▶ _Given data_:
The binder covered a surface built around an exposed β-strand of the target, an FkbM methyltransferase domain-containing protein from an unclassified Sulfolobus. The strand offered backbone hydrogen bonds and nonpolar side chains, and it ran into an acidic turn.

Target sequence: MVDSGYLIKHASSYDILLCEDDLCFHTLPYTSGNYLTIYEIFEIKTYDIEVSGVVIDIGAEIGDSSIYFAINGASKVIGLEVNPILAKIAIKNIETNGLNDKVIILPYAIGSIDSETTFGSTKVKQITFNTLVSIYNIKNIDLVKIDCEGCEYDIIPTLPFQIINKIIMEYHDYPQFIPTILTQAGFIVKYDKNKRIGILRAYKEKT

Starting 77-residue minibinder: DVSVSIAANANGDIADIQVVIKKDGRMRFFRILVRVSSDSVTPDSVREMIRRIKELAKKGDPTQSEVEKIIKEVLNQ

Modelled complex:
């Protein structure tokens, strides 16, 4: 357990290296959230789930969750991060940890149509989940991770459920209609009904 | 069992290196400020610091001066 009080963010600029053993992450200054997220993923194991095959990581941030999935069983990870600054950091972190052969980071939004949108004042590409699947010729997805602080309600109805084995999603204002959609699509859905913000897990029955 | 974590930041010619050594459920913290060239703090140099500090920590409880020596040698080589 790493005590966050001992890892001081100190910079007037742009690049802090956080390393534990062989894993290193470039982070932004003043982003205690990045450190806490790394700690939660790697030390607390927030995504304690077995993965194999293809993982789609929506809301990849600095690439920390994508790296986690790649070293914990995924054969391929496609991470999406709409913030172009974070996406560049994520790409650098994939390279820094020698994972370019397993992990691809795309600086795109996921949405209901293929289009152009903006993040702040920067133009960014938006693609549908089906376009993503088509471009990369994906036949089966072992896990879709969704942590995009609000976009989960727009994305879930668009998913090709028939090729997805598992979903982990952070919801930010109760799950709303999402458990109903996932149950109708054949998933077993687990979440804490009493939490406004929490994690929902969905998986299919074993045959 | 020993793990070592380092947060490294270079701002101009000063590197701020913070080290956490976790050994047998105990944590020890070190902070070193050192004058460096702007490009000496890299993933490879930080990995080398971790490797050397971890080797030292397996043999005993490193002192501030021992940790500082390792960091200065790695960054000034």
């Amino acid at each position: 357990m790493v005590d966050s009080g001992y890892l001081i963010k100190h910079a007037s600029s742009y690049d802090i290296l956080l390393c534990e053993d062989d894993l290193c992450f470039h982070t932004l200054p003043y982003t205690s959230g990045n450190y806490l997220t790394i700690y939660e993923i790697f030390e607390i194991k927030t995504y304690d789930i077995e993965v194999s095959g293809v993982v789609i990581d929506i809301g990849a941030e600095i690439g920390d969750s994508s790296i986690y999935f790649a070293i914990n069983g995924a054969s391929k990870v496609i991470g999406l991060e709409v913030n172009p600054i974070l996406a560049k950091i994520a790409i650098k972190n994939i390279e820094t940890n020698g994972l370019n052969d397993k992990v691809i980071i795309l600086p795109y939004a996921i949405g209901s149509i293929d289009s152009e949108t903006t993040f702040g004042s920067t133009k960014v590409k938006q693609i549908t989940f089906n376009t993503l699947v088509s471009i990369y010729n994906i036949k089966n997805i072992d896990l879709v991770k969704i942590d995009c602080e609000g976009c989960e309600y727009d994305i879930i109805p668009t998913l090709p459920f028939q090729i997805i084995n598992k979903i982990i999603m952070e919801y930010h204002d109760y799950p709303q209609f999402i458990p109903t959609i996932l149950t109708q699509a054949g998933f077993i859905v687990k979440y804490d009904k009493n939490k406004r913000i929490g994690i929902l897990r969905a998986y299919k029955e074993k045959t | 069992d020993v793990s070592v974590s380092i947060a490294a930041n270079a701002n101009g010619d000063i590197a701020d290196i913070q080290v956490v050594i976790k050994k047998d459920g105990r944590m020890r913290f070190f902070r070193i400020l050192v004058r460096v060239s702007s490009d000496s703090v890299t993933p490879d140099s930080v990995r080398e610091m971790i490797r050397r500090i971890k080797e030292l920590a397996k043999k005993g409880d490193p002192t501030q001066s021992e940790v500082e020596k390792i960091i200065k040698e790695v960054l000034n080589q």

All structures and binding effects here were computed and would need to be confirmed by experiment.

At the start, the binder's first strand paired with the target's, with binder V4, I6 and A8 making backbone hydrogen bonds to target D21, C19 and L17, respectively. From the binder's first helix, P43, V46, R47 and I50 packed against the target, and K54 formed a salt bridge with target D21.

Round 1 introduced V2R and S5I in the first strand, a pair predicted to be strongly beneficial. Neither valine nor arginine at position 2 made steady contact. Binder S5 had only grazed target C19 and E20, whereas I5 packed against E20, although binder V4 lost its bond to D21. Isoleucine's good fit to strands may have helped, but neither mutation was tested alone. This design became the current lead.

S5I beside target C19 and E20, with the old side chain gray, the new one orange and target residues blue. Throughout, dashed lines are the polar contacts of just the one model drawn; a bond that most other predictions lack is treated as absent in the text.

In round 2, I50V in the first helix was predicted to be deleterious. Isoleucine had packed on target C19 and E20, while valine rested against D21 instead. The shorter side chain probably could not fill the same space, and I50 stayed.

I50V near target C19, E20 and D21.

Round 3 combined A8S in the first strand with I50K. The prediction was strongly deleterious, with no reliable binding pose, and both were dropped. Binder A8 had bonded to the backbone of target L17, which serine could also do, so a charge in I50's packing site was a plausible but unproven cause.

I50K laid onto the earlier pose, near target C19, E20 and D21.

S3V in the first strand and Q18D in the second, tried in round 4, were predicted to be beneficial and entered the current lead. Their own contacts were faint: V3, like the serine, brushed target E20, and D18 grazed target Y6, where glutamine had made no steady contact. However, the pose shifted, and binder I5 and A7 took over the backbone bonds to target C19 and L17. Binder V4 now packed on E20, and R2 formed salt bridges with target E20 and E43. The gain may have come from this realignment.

▶ _Goal of the exercise_: A word-for-word transcription of all the data is needed.

▶ _Answer space_:
The binder covered a surface built around an exposed β-strand of the target, an FkbM methyltransferase domain-containing protein from an unclassified Sulfolobus. The strand offered backbone hydrogen bonds and nonpolar side chains, and it ran into an acidic turn.

Target sequence: MVDSGYLIKHASSYDILLCEDDLCFHTLPYTSGNYLTIYEIFEIKTYDIEVSGVVIDIGAEIGDSSIYFAINGASKVIGLEVNPILAKIAIKNIETNGLNDKVIILPYAIGSIDSETTFGSTKVKQITFNTLVSIYNIKNIDLVKIDCEGCEYDIIPTLPFQIINKIIMEYHDYPQFIPTILTQAGFIVKYDKNKRIGILRAYKEKT

Starting 77-residue minibinder: DVSVSIAANANGDIADIQVVIKKDGRMRFFRILVRVSSDSVTPDSVREMIRRIKELAKKGDPTQSEVEKIIKEVLNQ

Modelled complex:
């Protein structure tokens, strides 16, 4: 357990290296959230789930969750991060940890149509989940991770459920209609009904 | 069992290196400020610091001066 009080963010600029053993992450200054997220993923194991095959990581941030999935069983990870600054950091972190052969980071939004949108004042590409699947010729997805602080309600109805084995999603204002959609699509859905913000897990029955 | 974590930041010619050594459920913290060239703090140099500090920590409880020596040698080589 790493005590966050001992890892001081100190910079007037742009690049802090956080390393534990062989894993290193470039982070932004003043982003205690990045450190806490790394700690939660790697030390607390927030995504304690077995993965194999293809993982789609929506809301990849600095690439920390994508790296986690790649070293914990995924054969391929496609991470999406709409913030172009974070996406560049994520790409650098994939390279820094020698994972370019397993992990691809795309600086795109996921949405209901293929289009152009903006993040702040920067133009960014938006693609549908089906376009993503088509471009990369994906036949089966072992896990879709969704942590995009609000976009989960727009994305879930668009998913090709028939090729997805598992979903982990952070919801930010109760799950709303999402458990109903996932149950109708054949998933077993687990979440804490009493939490406004929490994690929902969905998986299919074993045959 | 020993793990070592380092947060490294270079701002101009000063590197701020913070080290956490976790050994047998105990944590020890070190902070070193050192004058460096702007490009000496890299993933490879930080990995080398971790490797050397971890080797030292397996043999005993490193002192501030021992940790500082390792960091200065790695960054000034």
């Amino acid at each position: 357990m790493v005590d966050s009080g001992y890892l001081i963010k100190h910079a007037s600029s742009y690049d802090i290296l956080l390393c534990e053993d062989d894993l290193c992450f470039h982070t932004l200054p003043y982003t205690s959230g990045n450190y806490l997220t790394i700690y939660e993923i790697f030390e607390i194991k927030t995504y304690d789930i077995e993965v194999s095959g293809v993982v789609i990581d929506i809301g990849a941030e600095i690439g920390d969750s994508s790296i986690y999935f790649a070293i914990n069983g995924a054969s391929k990870v496609i991470g999406l991060e709409v913030n172009p600054i974070l996406a560049k950091i994520a790409i650098k972190n994939i390279e820094t940890n020698g994972l370019n052969d397993k992990v691809i980071i795309l600086p795109y939004a996921i949405g209901s149509i293929d289009s152009e949108t903006t993040f702040g004042s920067t133009k960014v590409k938006q693609i549908t989940f089906n376009t993503l699947v088509s471009i990369y010729n994906i036949k089966n997805i072992d896990l879709v991770k969704i942590d995009c602080e609000g976009c989960e309600y727009d994305i879930i109805p668009t998913l090709p459920f028939q090729i997805i084995n598992k979903i982990i999603m952070e919801y930010h204002d109760y799950p709303q209609f999402i458990p109903t959609i996932l149950t109708q699509a054949g998933f077993i859905v687990k979440y804490d009904k009493n939490k406004r913000i929490g994690i929902l897990r969905a998986y299919k029955e074993k045959t | 069992d020993v793990s070592v974590s380092i947060a490294a930041n270079a701002n101009g010619d000063i590197a701020d290196i913070q080290v956490v050594i976790k050994k047998d459920g105990r944590m020890r913290f070190f902070r070193i400020l050192v004058r460096v060239s702007s490009d000496s703090v890299t993933p490879d140099s930080v990995r080398e610091m971790i490797r050397r500090i971890k080797e030292l920590a397996k043999k005993g409880d490193p002192t501030q001066s021992e940790v500082e020596k390792i960091i200065k040698e790695v960054l000034n080589q």

All structures and binding effects here were computed and would need to be confirmed by experiment.

At the start, the binder's first strand paired with the target's, with binder V4, I6 and A8 making backbone hydrogen bonds to target D21, C19 and L17, respectively. From the binder's first helix, P43, V46, R47 and I50 packed against the target, and K54 formed a salt bridge with target D21.

Round 1 introduced V2R and S5I in the first strand, a pair predicted to be strongly beneficial. Neither valine nor arginine at position 2 made steady contact. Binder S5 had only grazed target C19 and E20, whereas I5 packed against E20, although binder V4 lost its bond to D21. Isoleucine's good fit to strands may have helped, but neither mutation was tested alone. This design became the current lead.

S5I beside target C19 and E20, with the old side chain gray, the new one orange and target residues blue. Throughout, dashed lines are the polar contacts of just the one model drawn; a bond that most other predictions lack is treated as absent in the text.

In round 2, I50V in the first helix was predicted to be deleterious. Isoleucine had packed on target C19 and E20, while valine rested against D21 instead. The shorter side chain probably could not fill the same space, and I50 stayed.

I50V near target C19, E20 and D21.

Round 3 combined A8S in the first strand with I50K. The prediction was strongly deleterious, with no reliable binding pose, and both were dropped. Binder A8 had bonded to the backbone of target L17, which serine could also do, so a charge in I50's packing site was a plausible but unproven cause.

I50K laid onto the earlier pose, near target C19, E20 and D21.

S3V in the first strand and Q18D in the second, tried in round 4, were predicted to be beneficial and entered the current lead. Their own contacts were faint: V3, like the serine, brushed target E20, and D18 grazed target Y6, where glutamine had made no steady contact. However, the pose shifted, and binder I5 and A7 took over the backbone bonds to target C19 and L17. Binder V4 now packed on E20, and R2 formed salt bridges with target E20 and E43. The gain may have come from this realignment.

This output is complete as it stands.